Бонни Беннет, девочка с растерзанным прошлым, смутным настоящим и неопределенным будущем, брала кисти и начинала прорисовывать не очень четкие моменты своей жизни. Ей надо было выживать, как она выживала тогда, когда впервые закурила, и Беннет не намерена была отступать от этой цели.
Иногда ее накрывало. Просто Елена запиралась в комнате и рыдала около сорока минут. Рыдала по ком-то конкретно или по всем вместе — она не знала. Иногда ее накрывало, — и Гилберт хотелось прекратить этот неправильный, с точки зрения праведных девочек, образ жизни. Иногда хотелось позвонить Бонни, Деймону или Дженне и сказать о том, что ей дышать трудно, что ей до ужаса хочется вены зубами раскромсать от одиночества.
В такие минуты Елена шла в мастерскую. Она знала обезболивающие против депрессии. Они ей помогали. И нет, это отнюдь были не клубы и не выпивка.
Иногда накрывало и Бонни. Она кричала Клаусу, чтобы тот катился к чертям, кричала, что она устала, что не в состоянии больше продолжать растрачивать себя, что у нее нервный срыв недавно был и что на том, что она умеет, пора закончить. Иногда ее накрывало настолько сильно, что она тоже хотела позвонить Елене и попросить ее об одном — простить и вернуться, если такое возможно. Вернуться навсегда, чтобы раскрыть все карты, чтобы рассказать все секреты и стереть все недоговоренности.
В такие минуты Елена шла в клубы. Она знала обезболивающие против депрессии. Они ей помогали. И да, это были клубы и танцы. Бонни ставила табу на сигаретах и алкоголе, но на танцах – нет. Этим девушка дышала.

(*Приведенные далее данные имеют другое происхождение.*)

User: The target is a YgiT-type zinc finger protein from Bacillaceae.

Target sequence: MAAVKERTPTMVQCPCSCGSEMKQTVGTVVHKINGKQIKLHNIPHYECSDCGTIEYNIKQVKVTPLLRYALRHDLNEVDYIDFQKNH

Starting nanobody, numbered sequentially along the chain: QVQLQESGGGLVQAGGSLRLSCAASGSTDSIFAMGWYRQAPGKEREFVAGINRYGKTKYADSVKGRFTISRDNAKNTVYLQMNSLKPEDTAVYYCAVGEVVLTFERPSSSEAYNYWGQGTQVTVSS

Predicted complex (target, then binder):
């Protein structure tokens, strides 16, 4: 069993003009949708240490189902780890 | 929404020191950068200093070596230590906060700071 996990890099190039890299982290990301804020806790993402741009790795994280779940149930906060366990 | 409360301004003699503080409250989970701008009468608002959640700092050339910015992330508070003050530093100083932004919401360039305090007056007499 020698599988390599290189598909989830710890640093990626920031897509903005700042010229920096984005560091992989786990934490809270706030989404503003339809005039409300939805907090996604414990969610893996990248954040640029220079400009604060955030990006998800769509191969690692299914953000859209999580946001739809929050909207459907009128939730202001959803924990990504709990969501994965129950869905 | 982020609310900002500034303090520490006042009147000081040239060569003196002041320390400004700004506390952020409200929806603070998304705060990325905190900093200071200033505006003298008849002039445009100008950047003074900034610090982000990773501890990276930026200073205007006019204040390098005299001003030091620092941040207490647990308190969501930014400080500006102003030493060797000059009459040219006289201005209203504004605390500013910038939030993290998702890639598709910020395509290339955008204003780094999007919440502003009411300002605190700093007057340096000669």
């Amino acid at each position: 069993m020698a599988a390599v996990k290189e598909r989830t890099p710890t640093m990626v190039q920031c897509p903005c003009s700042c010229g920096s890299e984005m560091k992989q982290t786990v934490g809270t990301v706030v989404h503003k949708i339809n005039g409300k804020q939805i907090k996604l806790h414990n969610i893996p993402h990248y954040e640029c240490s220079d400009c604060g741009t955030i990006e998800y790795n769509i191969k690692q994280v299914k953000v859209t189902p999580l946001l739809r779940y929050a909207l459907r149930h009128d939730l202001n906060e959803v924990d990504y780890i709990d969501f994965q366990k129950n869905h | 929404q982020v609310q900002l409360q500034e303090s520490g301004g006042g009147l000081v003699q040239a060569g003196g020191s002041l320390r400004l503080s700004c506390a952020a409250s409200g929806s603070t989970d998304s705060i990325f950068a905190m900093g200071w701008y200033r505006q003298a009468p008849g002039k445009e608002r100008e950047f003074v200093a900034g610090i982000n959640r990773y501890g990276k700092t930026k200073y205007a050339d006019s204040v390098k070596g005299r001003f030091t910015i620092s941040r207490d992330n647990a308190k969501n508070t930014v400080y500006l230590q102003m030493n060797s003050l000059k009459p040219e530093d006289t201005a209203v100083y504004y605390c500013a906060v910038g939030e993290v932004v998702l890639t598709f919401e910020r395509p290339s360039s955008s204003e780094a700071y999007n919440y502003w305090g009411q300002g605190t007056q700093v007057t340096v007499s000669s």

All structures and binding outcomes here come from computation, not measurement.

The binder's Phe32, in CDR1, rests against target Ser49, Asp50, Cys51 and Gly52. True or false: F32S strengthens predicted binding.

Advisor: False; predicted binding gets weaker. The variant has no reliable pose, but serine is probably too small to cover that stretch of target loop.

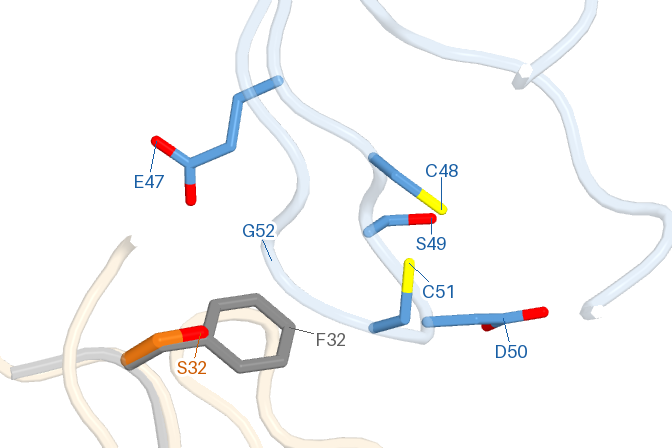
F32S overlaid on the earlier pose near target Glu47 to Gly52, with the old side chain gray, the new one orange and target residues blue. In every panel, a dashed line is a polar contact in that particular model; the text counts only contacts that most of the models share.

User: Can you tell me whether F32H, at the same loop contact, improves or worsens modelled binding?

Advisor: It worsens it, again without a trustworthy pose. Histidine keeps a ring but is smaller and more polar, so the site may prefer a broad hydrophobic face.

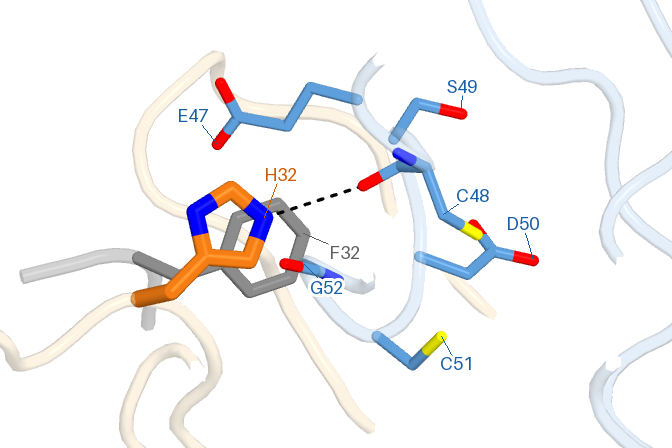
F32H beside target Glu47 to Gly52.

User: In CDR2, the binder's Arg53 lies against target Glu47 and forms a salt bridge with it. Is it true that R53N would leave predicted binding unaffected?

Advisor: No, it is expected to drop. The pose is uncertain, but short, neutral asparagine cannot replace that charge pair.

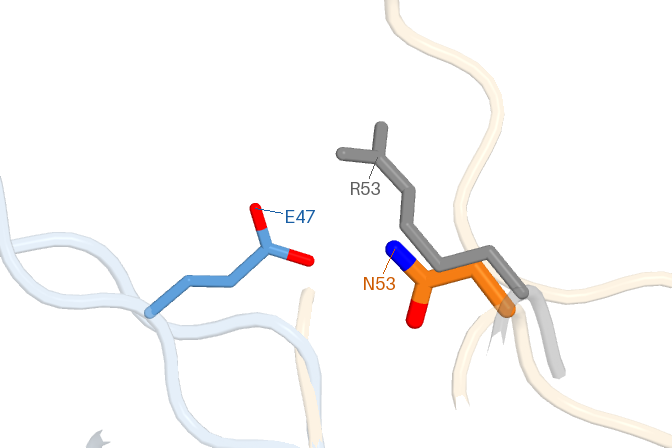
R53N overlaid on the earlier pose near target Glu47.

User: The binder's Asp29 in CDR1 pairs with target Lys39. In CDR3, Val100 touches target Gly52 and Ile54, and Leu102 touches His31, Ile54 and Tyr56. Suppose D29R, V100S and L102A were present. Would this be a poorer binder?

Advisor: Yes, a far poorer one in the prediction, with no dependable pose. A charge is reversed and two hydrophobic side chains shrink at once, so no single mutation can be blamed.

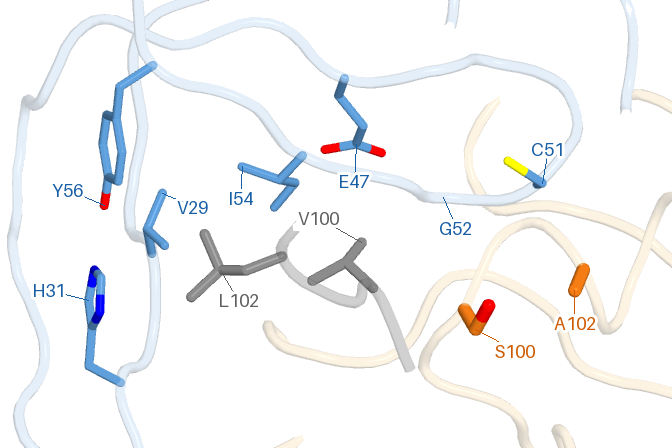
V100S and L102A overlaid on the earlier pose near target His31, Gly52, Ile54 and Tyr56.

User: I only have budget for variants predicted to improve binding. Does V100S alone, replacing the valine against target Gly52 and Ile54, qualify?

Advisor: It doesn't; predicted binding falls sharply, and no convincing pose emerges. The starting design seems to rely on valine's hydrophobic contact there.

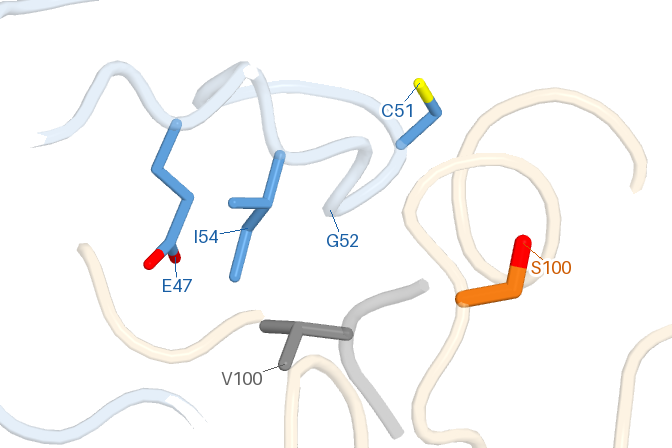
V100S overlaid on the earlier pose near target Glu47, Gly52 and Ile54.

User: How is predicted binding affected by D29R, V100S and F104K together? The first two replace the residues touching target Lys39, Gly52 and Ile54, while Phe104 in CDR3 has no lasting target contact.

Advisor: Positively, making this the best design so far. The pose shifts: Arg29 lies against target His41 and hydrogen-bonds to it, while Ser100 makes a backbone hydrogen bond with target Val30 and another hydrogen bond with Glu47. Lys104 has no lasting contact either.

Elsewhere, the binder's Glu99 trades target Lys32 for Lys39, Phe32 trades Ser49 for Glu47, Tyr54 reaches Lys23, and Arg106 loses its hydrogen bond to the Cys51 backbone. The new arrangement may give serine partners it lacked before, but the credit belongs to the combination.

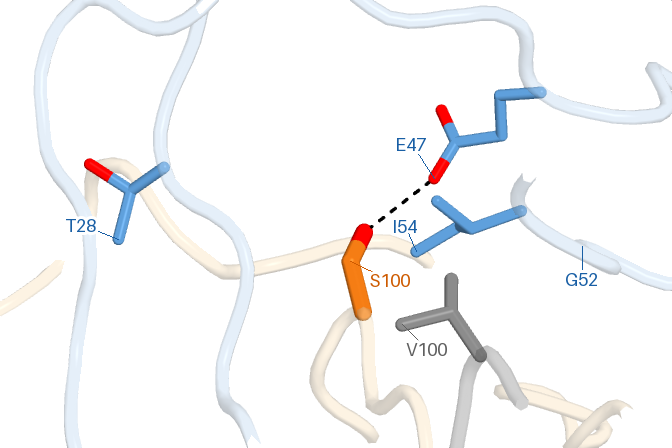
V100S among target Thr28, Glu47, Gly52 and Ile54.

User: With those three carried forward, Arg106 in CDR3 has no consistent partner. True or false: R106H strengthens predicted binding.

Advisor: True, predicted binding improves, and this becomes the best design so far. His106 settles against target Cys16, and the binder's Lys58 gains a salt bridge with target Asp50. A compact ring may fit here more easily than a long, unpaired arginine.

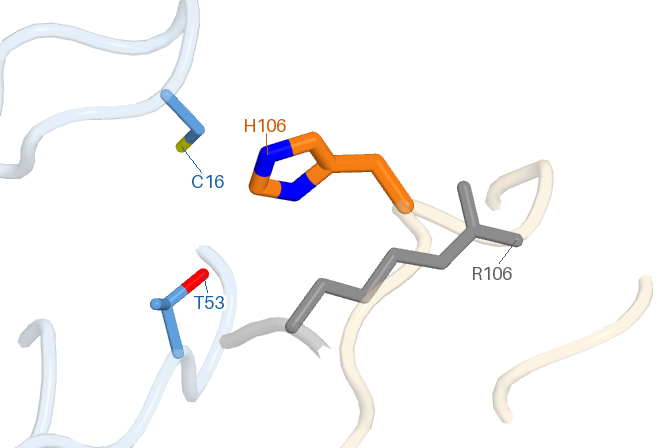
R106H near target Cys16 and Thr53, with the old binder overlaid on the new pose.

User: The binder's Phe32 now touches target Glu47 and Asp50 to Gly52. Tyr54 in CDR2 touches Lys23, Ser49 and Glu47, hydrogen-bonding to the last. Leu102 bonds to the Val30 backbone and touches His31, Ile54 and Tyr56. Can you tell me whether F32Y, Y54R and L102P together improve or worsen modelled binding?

Она рисовала на холстах, расплескивая краски, смешивая их и изливая на полотна всю свою боль. Девушка приходила в мастерскую поздно, часов в восемь, когда никого уже не было. Она показывала папку, подписанную Харрингтоном и говорила, что ей надо поработать. Ее пропускали. Гилберт включала на плеере музыку, под ее переливы изливала переливы души посредством переливов красок на холсты.
Сюжеты ее рисунков были самыми различным, никаких повторяющихся элементов, никаких особенных прорисованных деталей, никакой точности — ее рисунки были отражением ее действительности. Отражением ее души — размытой, нечеткой, перепачканной, с переливами.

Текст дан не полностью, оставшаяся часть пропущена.